In the six years since the comprehensive security concept to the North Korean problem was articulated in Tokyo by Morton Halperin, Kim Jong Un has grown accustomed to ruling while concurrently reconstructing North Korean identity and security strategy around its nuclear weapons. Consequently, it will be much harder and slower to freeze, dismantle, and eliminate North Korea’s nuclear weapons today than it was in 2011, let alone in 2005.
This essay argues that a US-ROK coordinated approach can be built on the foundation of a plausible, concrete concept of a comprehensive regional security strategy that is actually capable of reversing and disarming the North Korean nuclear weapons program. Pressure may be useful, but thinking ahead to calculate and synchronize the pressure and critically to design a negotiable outcome is also essential. Unless the two allies propose to bring about a final state of affairs that is desirable to North Korea as well as the international community, nuclear brinksmanship in Korea is likely to continue for the foreseeable future; and North Korea will continue to acquire more nuclear weapons and to add delivery systems to its arsenal. This essay explains how the United States might actually achieve its most important policy goal in Korea, stopping and reversing North Korea’s nuclear breakout.
The original 2011 comprehensive security settlement proposal and subsequent articulations argued that the United States take the initiative in resolving the North Korea nuclear problem and that a clear pathway to doing so successfully could be envisioned. The strategy has six, inter-locking essential elements:
- Set up a Six Party Northeast Asia Security Council.
- End sanctions over time.
- Declare non-hostility.
- End the Korean Armistice; sign a peace treaty in some form.
- Provide economic, energy aid to DPRK, especially that which benefits the whole region (that is, complete many types of energy, telecom, logistics, transport, mobility, trading, financial networks via the North Korean land-bridge from Eurasia to ROK and Japan).
- Establish a regional nuclear weapons free-zone (NWFZ) in which to re-establish DPRK’s non-nuclear commitment in a legally binding manner and to provide a framework for its dismantlement; and to manage nuclear threat in the region in a manner that treats all parties, including North Korea, on an equal basis.
This approach was based on the following premises:
- The United States is a reliable and responsible provider of global and regional security.
- The United States is a sole supplier of the leadership needed to solve the North Korea issue.
- North Korea’s fundamental strategy—to change US hostile policy to one that allows it to lessen dependence on China, improve its security, and survive as an independent state—remains the same under Kim Jong Un as his predecessors.
- The Six Party Talks is the only negotiation framework wherein all six parties could come together today given their respective frictions.

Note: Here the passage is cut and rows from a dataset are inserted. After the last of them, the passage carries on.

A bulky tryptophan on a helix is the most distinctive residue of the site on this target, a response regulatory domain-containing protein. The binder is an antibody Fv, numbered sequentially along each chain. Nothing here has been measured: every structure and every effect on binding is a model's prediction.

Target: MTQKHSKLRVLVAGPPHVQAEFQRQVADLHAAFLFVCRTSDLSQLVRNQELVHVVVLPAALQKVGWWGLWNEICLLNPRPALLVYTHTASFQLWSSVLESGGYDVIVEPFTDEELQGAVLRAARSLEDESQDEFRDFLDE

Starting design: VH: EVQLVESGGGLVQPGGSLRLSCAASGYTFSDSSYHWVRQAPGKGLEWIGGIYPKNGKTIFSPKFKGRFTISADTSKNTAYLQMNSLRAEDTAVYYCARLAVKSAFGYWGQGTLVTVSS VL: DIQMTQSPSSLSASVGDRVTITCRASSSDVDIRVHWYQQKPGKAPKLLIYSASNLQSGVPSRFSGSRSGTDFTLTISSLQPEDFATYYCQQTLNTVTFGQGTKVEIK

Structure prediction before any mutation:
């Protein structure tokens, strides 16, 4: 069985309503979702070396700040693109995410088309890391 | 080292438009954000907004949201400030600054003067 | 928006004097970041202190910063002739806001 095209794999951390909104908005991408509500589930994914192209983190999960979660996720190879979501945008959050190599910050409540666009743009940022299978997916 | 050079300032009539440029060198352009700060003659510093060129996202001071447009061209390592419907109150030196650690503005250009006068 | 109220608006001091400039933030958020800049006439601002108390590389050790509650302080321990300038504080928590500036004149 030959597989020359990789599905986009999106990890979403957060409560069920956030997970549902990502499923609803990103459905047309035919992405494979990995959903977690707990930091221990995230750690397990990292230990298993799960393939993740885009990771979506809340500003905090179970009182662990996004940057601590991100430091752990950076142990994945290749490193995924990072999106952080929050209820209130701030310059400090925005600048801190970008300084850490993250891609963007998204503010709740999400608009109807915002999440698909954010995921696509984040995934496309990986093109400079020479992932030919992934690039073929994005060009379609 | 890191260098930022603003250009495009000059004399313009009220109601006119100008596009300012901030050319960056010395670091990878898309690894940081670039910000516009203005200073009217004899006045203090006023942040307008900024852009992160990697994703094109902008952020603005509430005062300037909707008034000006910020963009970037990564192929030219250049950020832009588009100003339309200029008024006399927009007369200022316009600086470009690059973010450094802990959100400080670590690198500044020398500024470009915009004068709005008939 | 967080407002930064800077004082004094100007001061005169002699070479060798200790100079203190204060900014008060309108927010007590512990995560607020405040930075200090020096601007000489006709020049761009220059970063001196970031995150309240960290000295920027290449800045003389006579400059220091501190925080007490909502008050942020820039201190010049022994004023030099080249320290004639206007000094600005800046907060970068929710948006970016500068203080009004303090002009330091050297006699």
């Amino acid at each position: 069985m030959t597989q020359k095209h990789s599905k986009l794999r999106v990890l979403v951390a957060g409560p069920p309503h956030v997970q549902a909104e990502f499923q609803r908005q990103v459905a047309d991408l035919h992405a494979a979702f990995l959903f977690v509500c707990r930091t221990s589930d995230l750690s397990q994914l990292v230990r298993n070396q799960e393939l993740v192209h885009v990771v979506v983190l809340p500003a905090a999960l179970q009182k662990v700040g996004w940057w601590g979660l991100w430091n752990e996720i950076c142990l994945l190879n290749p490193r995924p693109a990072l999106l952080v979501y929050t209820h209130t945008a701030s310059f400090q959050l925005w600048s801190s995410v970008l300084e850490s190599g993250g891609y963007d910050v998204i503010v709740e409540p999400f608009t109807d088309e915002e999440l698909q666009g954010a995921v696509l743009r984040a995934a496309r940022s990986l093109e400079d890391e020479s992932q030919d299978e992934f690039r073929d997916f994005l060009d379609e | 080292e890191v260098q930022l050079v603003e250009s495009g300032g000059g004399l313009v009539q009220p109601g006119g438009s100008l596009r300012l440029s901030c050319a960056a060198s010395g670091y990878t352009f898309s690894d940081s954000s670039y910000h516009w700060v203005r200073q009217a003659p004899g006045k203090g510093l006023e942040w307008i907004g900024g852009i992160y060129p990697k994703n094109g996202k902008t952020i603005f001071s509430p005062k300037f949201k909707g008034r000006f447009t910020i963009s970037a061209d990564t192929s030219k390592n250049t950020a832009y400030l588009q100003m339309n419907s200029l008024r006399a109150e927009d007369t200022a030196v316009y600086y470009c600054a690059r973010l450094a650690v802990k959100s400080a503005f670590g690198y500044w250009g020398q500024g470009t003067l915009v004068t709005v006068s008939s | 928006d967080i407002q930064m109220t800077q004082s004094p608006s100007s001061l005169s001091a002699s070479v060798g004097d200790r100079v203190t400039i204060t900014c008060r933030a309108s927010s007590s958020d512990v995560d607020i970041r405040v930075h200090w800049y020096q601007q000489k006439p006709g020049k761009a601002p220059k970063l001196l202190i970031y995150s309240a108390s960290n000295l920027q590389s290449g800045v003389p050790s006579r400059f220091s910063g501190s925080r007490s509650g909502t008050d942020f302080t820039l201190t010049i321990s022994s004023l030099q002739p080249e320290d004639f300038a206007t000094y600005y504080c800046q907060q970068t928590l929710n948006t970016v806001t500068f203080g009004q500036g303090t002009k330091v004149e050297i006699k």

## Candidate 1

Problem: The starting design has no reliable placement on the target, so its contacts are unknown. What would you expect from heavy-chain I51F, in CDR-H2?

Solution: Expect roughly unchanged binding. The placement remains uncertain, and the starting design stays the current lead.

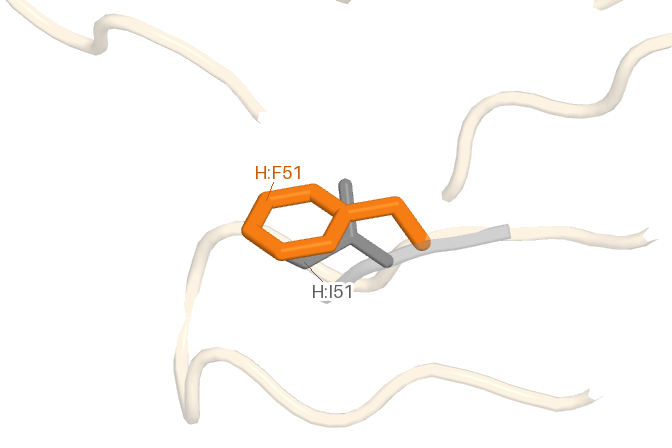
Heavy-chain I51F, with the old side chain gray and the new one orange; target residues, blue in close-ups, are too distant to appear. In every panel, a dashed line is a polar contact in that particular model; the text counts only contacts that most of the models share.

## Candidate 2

To some, the first premise may no longer be a given because of President Trump’s sometimes shocking statements and some US actions, especially those surrounding the March-April 2017 US-ROK military exercises which included “decapitation” dry runs and the botched deployment of an “armada.” The optics of latter was particularly unsettling to US allies and other parties.
Yet President Trump’s willingness to drop US insistence on an immediate DPRK commitment to denuclearization, his tantalizing references to meeting with Kim under the “right circumstances,” the near issuance of visas for a track 2 meeting in New York, and the quiet early approval of his Administration of provision of food aid to North Korea, suggest he may be open to striking a deal with the DPRK. No one knows what this deal might be, although most American analysts suggest that a suspension of North Korean nuclear and missile testing and perhaps fissile material production is the most that can be achieved for now
Given the priority appropriately accorded to overcoming North Korea’s nuclear threat by President Trump, we believe that striking an in-principle deal is at least on the cards. By “deal” here, we mean an agreement to start “talks about talks” on a deal, not the precise content of an acceptable deal which may take years and several stages to hammer out. But after President Trump mentioned meeting Kim Jong Un “under the right circumstances,” one presumes that some officials in the administration, if not President Trump himself, have some clarity as to what might constitute such a deal, even if they are not sure yet how to get there.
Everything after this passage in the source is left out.